**Work order:**
Each entry below must be repeated exactly, with pictures left out.

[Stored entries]
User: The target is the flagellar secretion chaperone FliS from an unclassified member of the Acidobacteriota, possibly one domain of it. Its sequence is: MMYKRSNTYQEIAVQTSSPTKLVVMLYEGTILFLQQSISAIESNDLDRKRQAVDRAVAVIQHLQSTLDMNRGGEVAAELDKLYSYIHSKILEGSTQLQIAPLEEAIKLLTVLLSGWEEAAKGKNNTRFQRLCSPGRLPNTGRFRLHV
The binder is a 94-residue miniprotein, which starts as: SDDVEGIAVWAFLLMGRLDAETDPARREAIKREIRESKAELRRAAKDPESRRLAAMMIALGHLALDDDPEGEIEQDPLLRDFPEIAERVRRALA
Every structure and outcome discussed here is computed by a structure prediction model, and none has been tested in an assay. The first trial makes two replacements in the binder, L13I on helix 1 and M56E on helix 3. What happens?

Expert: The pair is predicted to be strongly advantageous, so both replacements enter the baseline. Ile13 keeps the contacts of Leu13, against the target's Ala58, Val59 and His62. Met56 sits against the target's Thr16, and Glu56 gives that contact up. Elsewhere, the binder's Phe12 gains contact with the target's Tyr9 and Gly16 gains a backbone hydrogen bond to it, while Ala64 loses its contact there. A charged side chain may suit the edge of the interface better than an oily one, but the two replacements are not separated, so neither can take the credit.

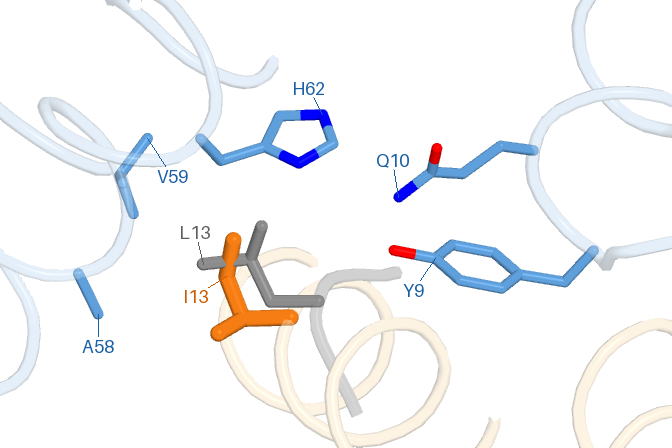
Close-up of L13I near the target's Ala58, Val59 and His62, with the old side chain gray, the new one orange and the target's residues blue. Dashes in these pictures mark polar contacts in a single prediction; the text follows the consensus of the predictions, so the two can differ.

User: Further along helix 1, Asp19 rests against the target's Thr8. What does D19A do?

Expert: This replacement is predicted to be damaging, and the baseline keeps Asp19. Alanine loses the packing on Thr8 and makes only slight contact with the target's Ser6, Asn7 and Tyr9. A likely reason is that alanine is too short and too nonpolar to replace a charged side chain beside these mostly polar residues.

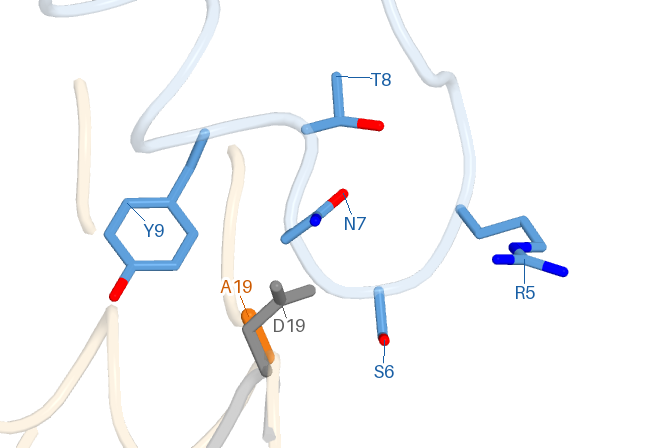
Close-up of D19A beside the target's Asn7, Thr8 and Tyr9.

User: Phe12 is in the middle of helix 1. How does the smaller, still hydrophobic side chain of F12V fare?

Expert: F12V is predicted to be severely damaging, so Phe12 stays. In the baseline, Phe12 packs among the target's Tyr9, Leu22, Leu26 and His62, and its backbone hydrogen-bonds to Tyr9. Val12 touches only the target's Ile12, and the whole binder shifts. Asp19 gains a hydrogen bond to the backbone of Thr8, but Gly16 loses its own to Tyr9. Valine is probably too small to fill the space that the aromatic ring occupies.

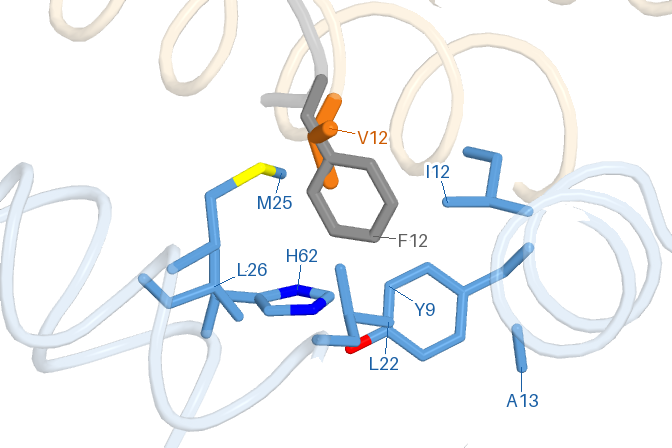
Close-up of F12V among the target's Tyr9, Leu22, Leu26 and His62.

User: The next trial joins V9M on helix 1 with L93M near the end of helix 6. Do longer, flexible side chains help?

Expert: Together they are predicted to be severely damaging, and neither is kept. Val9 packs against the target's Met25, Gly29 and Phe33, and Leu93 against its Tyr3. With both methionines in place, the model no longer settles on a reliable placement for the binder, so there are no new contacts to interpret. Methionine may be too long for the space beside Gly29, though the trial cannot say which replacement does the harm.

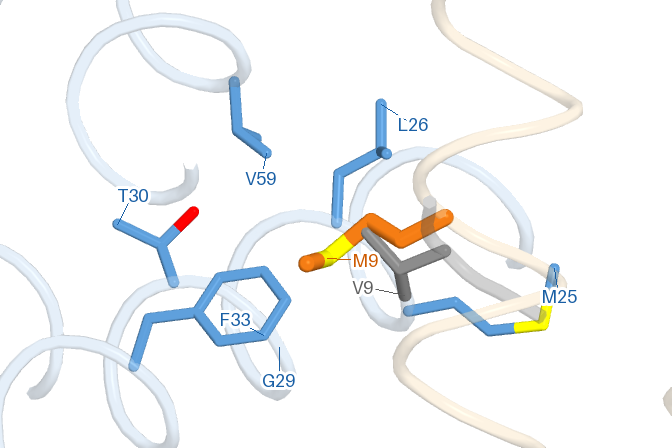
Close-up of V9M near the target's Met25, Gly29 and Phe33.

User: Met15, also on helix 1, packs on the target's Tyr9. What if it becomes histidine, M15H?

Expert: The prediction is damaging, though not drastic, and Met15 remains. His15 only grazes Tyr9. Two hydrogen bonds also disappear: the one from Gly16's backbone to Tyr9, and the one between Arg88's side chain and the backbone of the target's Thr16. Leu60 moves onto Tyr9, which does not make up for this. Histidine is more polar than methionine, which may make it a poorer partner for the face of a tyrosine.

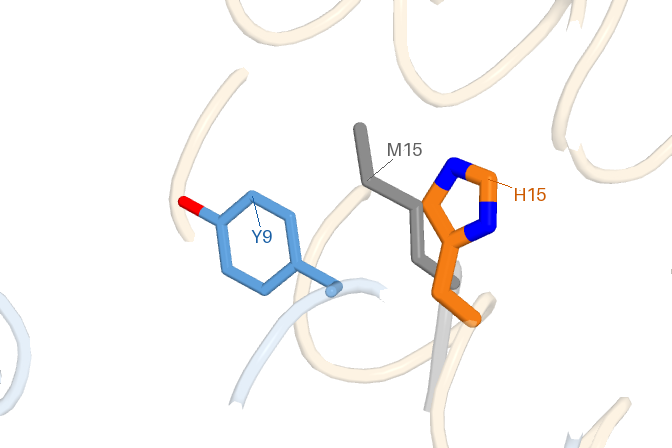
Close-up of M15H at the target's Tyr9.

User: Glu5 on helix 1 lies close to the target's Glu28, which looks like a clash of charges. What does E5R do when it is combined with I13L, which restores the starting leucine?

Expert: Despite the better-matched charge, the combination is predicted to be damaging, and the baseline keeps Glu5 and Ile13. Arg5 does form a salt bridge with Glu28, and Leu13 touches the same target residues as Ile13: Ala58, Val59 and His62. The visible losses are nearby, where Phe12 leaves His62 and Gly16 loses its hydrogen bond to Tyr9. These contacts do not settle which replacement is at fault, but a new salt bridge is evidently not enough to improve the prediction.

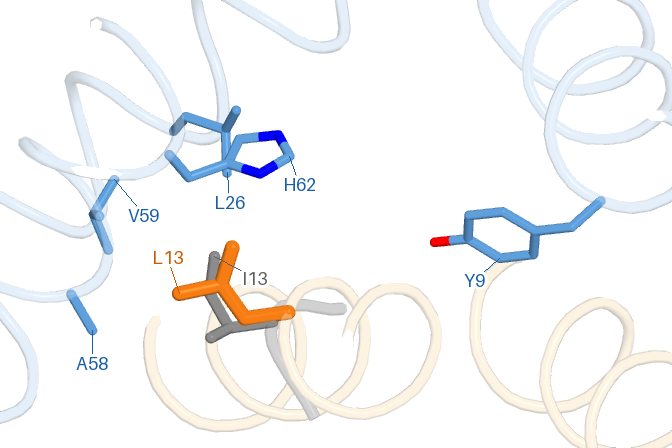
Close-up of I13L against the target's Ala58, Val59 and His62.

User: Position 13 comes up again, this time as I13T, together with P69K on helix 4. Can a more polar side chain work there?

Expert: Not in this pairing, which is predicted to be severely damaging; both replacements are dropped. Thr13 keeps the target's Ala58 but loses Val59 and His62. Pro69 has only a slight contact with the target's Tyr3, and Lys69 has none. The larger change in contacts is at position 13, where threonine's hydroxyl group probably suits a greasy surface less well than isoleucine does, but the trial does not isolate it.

**Answer below:**
User: The target is the flagellar secretion chaperone FliS from an unclassified member of the Acidobacteriota, possibly one domain of it. Its sequence is: MMYKRSNTYQEIAVQTSSPTKLVVMLYEGTILFLQQSISAIESNDLDRKRQAVDRAVAVIQHLQSTLDMNRGGEVAAELDKLYSYIHSKILEGSTQLQIAPLEEAIKLLTVLLSGWEEAAKGKNNTRFQRLCSPGRLPNTGRFRLHV
The binder is a 94-residue miniprotein, which starts as: SDDVEGIAVWAFLLMGRLDAETDPARREAIKREIRESKAELRRAAKDPESRRLAAMMIALGHLALDDDPEGEIEQDPLLRDFPEIAERVRRALA
Every structure and outcome discussed here is computed by a structure prediction model, and none has been tested in an assay. The first trial makes two replacements in the binder, L13I on helix 1 and M56E on helix 3. What happens?

Expert: The pair is predicted to be strongly advantageous, so both replacements enter the baseline. Ile13 keeps the contacts of Leu13, against the target's Ala58, Val59 and His62. Met56 sits against the target's Thr16, and Glu56 gives that contact up. Elsewhere, the binder's Phe12 gains contact with the target's Tyr9 and Gly16 gains a backbone hydrogen bond to it, while Ala64 loses its contact there. A charged side chain may suit the edge of the interface better than an oily one, but the two replacements are not separated, so neither can take the credit.

Close-up of L13I near the target's Ala58, Val59 and His62, with the old side chain gray, the new one orange and the target's residues blue. Dashes in these pictures mark polar contacts in a single prediction; the text follows the consensus of the predictions, so the two can differ.

User: Further along helix 1, Asp19 rests against the target's Thr8. What does D19A do?

Expert: This replacement is predicted to be damaging, and the baseline keeps Asp19. Alanine loses the packing on Thr8 and makes only slight contact with the target's Ser6, Asn7 and Tyr9. A likely reason is that alanine is too short and too nonpolar to replace a charged side chain beside these mostly polar residues.

Close-up of D19A beside the target's Asn7, Thr8 and Tyr9.

User: Phe12 is in the middle of helix 1. How does the smaller, still hydrophobic side chain of F12V fare?

Expert: F12V is predicted to be severely damaging, so Phe12 stays. In the baseline, Phe12 packs among the target's Tyr9, Leu22, Leu26 and His62, and its backbone hydrogen-bonds to Tyr9. Val12 touches only the target's Ile12, and the whole binder shifts. Asp19 gains a hydrogen bond to the backbone of Thr8, but Gly16 loses its own to Tyr9. Valine is probably too small to fill the space that the aromatic ring occupies.

Close-up of F12V among the target's Tyr9, Leu22, Leu26 and His62.

User: The next trial joins V9M on helix 1 with L93M near the end of helix 6. Do longer, flexible side chains help?

Expert: Together they are predicted to be severely damaging, and neither is kept. Val9 packs against the target's Met25, Gly29 and Phe33, and Leu93 against its Tyr3. With both methionines in place, the model no longer settles on a reliable placement for the binder, so there are no new contacts to interpret. Methionine may be too long for the space beside Gly29, though the trial cannot say which replacement does the harm.

Close-up of V9M near the target's Met25, Gly29 and Phe33.

User: Met15, also on helix 1, packs on the target's Tyr9. What if it becomes histidine, M15H?

Expert: The prediction is damaging, though not drastic, and Met15 remains. His15 only grazes Tyr9. Two hydrogen bonds also disappear: the one from Gly16's backbone to Tyr9, and the one between Arg88's side chain and the backbone of the target's Thr16. Leu60 moves onto Tyr9, which does not make up for this. Histidine is more polar than methionine, which may make it a poorer partner for the face of a tyrosine.

Close-up of M15H at the target's Tyr9.

User: Glu5 on helix 1 lies close to the target's Glu28, which looks like a clash of charges. What does E5R do when it is combined with I13L, which restores the starting leucine?

Expert: Despite the better-matched charge, the combination is predicted to be damaging, and the baseline keeps Glu5 and Ile13. Arg5 does form a salt bridge with Glu28, and Leu13 touches the same target residues as Ile13: Ala58, Val59 and His62. The visible losses are nearby, where Phe12 leaves His62 and Gly16 loses its hydrogen bond to Tyr9. These contacts do not settle which replacement is at fault, but a new salt bridge is evidently not enough to improve the prediction.

Close-up of I13L against the target's Ala58, Val59 and His62.

User: Position 13 comes up again, this time as I13T, together with P69K on helix 4. Can a more polar side chain work there?

Expert: Not in this pairing, which is predicted to be severely damaging; both replacements are dropped. Thr13 keeps the target's Ala58 but loses Val59 and His62. Pro69 has only a slight contact with the target's Tyr3, and Lys69 has none. The larger change in contacts is at position 13, where threonine's hydroxyl group probably suits a greasy surface less well than isoleucine does, but the trial does not isolate it.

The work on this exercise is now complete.